Based on our experience and expertise in supporting doctors who are faced with a regulatory investigation, we have serious concerns that the proposed updates to this guidance could be misused by employers, colleagues and patients, leaving medical professionals increasingly subject to distressing referrals and investigations.
the new guidance emphasises the importance of effective teamwork and interaction with colleagues. We of course support this principle but in seeking to optimise team dynamics we believe that the GMC is expanding the areas under the purview of the regulator which could be dealt with more proportionately at a local and managerial level. An example is the addition of a requirement for healthcare professionals to be ‘courteous’. While ideally we would all aim to be courteous, compassionate, inclusive and supportive at all times, the reality of practice sometimes makes it highly difficult to showcase these attributes.

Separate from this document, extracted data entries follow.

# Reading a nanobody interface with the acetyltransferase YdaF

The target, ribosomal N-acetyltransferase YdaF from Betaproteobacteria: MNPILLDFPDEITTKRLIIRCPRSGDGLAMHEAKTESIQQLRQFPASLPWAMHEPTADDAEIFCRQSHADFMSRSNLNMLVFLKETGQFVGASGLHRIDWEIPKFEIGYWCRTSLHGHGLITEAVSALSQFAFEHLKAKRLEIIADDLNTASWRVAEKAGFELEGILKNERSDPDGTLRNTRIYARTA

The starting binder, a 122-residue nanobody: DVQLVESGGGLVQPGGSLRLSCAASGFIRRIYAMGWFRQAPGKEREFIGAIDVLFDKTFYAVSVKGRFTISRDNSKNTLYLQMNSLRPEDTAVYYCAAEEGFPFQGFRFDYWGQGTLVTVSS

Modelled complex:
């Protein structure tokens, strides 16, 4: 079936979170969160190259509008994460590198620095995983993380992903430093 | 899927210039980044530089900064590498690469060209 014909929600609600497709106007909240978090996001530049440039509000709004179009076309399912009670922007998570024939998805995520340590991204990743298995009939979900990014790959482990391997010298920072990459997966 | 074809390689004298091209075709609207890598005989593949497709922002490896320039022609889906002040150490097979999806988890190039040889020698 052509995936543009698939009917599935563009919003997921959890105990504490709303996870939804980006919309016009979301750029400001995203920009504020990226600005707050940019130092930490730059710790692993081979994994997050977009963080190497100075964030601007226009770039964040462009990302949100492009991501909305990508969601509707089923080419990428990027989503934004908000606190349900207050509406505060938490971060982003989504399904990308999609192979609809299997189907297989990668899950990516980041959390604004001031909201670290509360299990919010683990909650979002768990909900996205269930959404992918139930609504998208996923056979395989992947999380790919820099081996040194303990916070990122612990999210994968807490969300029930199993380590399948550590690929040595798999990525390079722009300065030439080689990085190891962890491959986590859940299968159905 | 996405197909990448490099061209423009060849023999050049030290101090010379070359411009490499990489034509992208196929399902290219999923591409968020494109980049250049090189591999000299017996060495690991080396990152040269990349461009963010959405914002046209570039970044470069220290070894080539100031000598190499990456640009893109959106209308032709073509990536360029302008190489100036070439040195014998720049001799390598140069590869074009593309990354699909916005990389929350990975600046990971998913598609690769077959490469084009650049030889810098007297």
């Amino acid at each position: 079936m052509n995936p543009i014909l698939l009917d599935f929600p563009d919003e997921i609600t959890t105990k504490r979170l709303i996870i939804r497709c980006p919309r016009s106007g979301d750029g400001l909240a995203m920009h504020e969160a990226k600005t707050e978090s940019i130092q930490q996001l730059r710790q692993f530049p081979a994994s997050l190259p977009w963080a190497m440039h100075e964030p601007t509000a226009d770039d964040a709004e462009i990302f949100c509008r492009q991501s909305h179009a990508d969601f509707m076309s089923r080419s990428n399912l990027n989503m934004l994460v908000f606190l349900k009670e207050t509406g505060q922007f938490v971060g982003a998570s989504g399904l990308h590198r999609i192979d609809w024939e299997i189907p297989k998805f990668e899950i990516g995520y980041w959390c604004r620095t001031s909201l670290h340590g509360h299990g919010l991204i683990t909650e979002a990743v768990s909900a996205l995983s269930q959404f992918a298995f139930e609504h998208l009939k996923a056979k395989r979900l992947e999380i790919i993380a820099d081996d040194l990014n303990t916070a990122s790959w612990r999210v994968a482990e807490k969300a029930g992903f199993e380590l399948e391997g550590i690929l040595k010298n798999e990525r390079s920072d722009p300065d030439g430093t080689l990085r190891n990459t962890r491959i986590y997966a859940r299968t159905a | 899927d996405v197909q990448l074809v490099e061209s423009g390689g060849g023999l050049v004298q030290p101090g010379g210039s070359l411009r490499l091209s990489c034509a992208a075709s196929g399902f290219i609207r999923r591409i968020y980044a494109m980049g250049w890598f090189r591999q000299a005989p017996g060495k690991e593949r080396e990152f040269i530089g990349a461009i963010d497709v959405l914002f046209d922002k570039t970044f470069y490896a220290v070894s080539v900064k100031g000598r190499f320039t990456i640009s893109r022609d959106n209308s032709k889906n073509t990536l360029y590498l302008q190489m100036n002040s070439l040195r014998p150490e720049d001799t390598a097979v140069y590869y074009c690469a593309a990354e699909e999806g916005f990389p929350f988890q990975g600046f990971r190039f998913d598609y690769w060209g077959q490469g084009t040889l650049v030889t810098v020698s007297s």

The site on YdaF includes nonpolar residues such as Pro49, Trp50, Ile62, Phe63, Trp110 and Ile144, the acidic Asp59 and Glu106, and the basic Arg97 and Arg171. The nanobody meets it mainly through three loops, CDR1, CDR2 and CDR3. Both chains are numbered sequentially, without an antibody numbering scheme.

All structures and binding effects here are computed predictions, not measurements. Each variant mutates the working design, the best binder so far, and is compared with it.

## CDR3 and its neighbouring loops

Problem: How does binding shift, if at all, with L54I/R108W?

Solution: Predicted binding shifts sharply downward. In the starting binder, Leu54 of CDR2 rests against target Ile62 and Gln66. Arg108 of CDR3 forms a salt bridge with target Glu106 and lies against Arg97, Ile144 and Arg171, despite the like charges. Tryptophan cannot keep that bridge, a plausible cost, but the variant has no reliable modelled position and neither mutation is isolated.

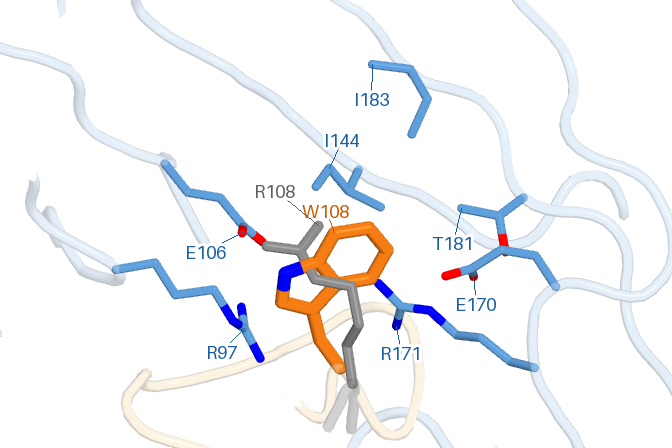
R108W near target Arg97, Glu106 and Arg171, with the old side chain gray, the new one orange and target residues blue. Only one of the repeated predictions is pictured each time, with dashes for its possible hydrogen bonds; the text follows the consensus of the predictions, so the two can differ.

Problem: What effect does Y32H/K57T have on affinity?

We are concerned that these changes could see the door being left open to a deluge of subjective referrals raised by disgruntled colleagues, which could be followed by tit-for-tat complaints, with prolonged legal debates about what is and is not considered ‘courteous’ or ‘compassionate’.
Similarly, the revised version includes the requirement for healthcare professionals to treat patients with kindness, courtesy and respect. While of course it would be desirable for all doctors to be kind and courteous measuring those attributes is very challenging. Also, must a doctor who is a not kind to a patient be referred to the regulator? What is the threshold for when this becomes an issue that calls into question a doctor’s fitness to practice? In our view, being respectful to patients is a must, and while being kind and courteous are desirable attributes, they are too subjective and emotive terms to set the bar for referrals to a regulator.
The GMC aim to publish a final version of an update Good medical practice in 2023. In the meantime, we know the GMC are digesting the large number of submissions they have received. We will continue to meet with the GMC throughout this time to influence the drafting of the final version with the aim of ensuring it is as good as it can be for our members.